燕水荷聽到此處,說道:“真是豈有此理!”侯飛馳說道:“和他交手的原因就是這些。”


    燕水荷歎了口氣,對著一旁的南宮靈珊說道:“快去給侯大俠斟茶!”


    南宮靈珊應了一聲,轉身出去端茶,不一會就端著茶上來了,說道:“侯前輩,請用茶。”


    燕水荷也喝了一口,然後右手從左手袖口中掏出一個小竹桶做的瓶子,然後看了看瓶子說道:“侯大俠這就是寒香鳳骨靈丹。”


    侯飛馳接過靈丹,拱手說道:“我替宜城四傑謝謝宮主了。”


    燕水荷笑道:“要不是剛才侯掌門說是救宜城四傑,我還不一定借不借呢!”


    侯飛馳說道:“想不到宜城四傑威名遠揚,真是羨煞我等。”


    燕水荷說道:“早年間聽聞宜城四傑俠肝義膽,義薄雲天,今日沒想到是侯掌門親自為他們求解藥,看來不是浪得虛名。”


    侯飛馳說道:“正是。”說完喝了一口茶,繼續說道:“時間緊迫,在下就不打擾宮主了,他日定當登門答謝。”

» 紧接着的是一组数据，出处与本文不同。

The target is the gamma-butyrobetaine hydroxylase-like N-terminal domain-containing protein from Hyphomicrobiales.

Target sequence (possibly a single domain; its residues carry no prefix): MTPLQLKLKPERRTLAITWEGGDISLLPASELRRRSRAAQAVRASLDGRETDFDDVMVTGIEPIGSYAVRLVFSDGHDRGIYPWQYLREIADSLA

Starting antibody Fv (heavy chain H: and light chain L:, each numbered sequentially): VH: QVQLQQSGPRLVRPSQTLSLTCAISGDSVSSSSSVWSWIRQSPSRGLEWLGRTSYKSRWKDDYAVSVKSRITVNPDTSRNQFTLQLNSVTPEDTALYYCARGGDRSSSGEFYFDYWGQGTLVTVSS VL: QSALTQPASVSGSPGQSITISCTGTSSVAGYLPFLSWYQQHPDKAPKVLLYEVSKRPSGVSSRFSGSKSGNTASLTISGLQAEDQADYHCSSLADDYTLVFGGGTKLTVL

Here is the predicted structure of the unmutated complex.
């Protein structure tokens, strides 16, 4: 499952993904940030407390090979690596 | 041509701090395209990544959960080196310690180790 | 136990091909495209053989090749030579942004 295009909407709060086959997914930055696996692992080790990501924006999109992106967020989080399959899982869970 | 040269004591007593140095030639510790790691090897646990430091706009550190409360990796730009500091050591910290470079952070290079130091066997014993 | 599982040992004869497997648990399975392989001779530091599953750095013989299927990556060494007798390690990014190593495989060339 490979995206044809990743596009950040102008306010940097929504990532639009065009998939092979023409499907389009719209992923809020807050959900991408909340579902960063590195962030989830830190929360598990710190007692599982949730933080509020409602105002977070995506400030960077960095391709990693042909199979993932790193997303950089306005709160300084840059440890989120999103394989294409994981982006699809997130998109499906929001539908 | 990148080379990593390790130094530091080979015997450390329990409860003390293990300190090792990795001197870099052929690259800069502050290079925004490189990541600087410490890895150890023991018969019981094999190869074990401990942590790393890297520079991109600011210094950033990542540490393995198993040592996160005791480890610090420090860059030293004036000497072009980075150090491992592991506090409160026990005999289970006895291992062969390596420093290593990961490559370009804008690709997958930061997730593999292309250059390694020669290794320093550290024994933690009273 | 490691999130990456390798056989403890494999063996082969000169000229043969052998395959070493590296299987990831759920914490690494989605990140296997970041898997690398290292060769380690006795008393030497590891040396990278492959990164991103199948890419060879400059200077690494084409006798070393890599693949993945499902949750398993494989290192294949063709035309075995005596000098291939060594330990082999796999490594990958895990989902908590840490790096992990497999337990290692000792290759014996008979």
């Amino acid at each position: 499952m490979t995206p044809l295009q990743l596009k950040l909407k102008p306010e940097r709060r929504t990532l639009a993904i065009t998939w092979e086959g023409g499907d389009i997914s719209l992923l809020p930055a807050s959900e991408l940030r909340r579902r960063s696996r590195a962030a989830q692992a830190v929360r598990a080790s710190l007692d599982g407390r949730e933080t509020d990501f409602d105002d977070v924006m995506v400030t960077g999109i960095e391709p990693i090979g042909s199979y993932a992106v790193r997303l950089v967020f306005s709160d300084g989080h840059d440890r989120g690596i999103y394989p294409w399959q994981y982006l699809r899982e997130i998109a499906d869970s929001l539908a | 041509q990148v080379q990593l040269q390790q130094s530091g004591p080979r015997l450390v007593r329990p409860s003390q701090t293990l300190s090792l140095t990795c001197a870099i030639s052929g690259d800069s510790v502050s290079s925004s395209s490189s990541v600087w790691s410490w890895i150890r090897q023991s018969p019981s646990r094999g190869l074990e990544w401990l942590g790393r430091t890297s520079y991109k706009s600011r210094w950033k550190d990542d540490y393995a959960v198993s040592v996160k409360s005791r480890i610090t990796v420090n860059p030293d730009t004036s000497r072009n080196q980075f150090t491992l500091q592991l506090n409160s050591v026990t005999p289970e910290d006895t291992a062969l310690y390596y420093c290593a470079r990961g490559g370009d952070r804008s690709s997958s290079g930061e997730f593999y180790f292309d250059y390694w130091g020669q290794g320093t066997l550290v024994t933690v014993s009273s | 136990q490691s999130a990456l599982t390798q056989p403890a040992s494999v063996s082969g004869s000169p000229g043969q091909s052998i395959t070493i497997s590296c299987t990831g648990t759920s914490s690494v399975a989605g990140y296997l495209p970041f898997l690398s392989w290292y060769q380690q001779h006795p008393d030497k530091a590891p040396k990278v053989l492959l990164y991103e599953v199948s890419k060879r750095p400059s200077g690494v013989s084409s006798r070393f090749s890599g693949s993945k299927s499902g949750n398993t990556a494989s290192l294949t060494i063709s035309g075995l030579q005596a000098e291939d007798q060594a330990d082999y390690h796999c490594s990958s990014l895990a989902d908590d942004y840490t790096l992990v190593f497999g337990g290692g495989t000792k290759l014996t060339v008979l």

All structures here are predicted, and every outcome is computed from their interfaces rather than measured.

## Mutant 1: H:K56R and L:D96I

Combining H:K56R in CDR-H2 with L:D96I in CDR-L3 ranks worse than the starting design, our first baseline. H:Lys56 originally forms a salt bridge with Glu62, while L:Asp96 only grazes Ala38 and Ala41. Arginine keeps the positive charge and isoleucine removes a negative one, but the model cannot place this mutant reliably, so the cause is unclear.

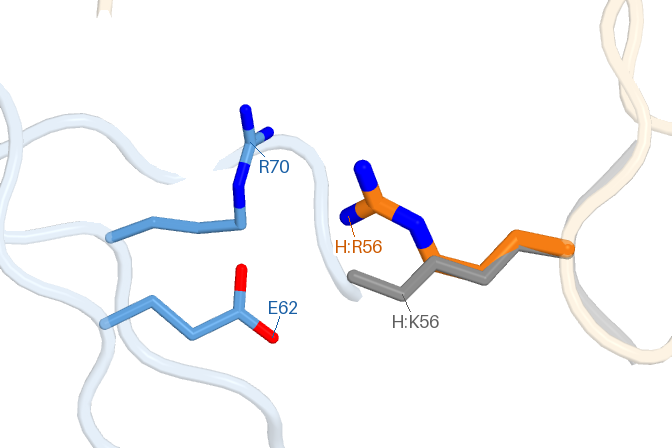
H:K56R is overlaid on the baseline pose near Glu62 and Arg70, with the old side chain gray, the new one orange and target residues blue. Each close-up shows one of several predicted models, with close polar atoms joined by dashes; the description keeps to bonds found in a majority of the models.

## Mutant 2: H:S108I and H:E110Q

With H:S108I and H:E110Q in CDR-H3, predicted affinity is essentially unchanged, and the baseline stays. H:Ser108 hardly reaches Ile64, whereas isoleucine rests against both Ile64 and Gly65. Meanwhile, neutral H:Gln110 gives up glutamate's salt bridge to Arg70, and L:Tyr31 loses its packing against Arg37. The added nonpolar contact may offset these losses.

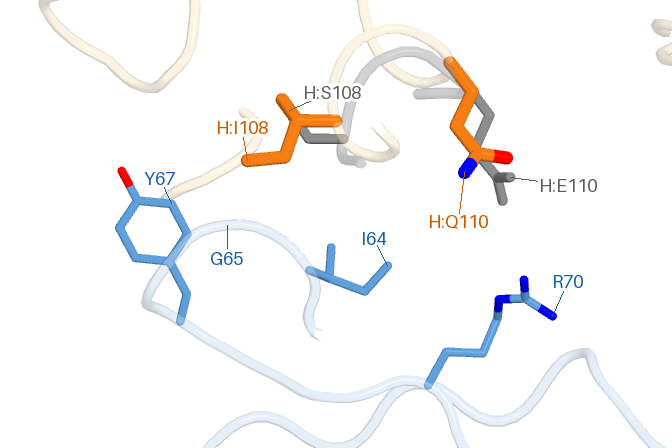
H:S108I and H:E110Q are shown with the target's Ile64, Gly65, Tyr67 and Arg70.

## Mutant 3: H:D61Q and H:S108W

    燕水荷說道:“既然如此,侯大俠就一路多加小心。”說完望著南宮靈珊,說道:“珊兒,你去送送侯掌門!”


    南宮靈珊說道:“是,師傅。”侯飛馳一拱手說道:“告辭了。”說完南宮靈珊跟著侯飛馳向宮外走去。


    此時夜色降臨,還好鳳儀宮就離曆奉城東南十裏,要不然這路程要是一遠,就來回的路程還不知要耽誤幾天呢。


    侯飛馳一路快馬加鞭,不一會兒就聽見後麵馬蹄聲急促,一騎馬向自己追來。侯飛馳勞累了一整天,見一騎馬向自己追來,不由地大吃一驚。就在一轉眼的功夫,一匹褐色毛皮的馬從身旁掠過,馬上一人身穿一襲白衣,玲瓏剔透,是個女子,一手緊握馬的韁索,那白衣女子漸漸收短韁索,那匹馬無法向前,一聲長嘶,前蹄提起,馬背上的白衣女子也跟著立了起來。


    侯飛馳定睛一瞧眼前來人,吃了一驚,說道:“你怎麽跟著來了?”


    那女子笑著說道:“誰規定我不能跟著來?”


    侯飛馳哭笑不得,說道:“你偷偷出來,你師傅她知道嗎?”


    那女子說道:“不知道,我是自個出來的。”


    侯飛馳說道:“你不跟你師傅說一聲兒,你師傅不擔心嗎?”


    原來這白衣女子就是剛才送他出來的南宮靈珊,沒想到這姑娘古靈精怪,竟然偷偷跑了出來,侯飛馳不解的問道:“你來有什麽事嗎?”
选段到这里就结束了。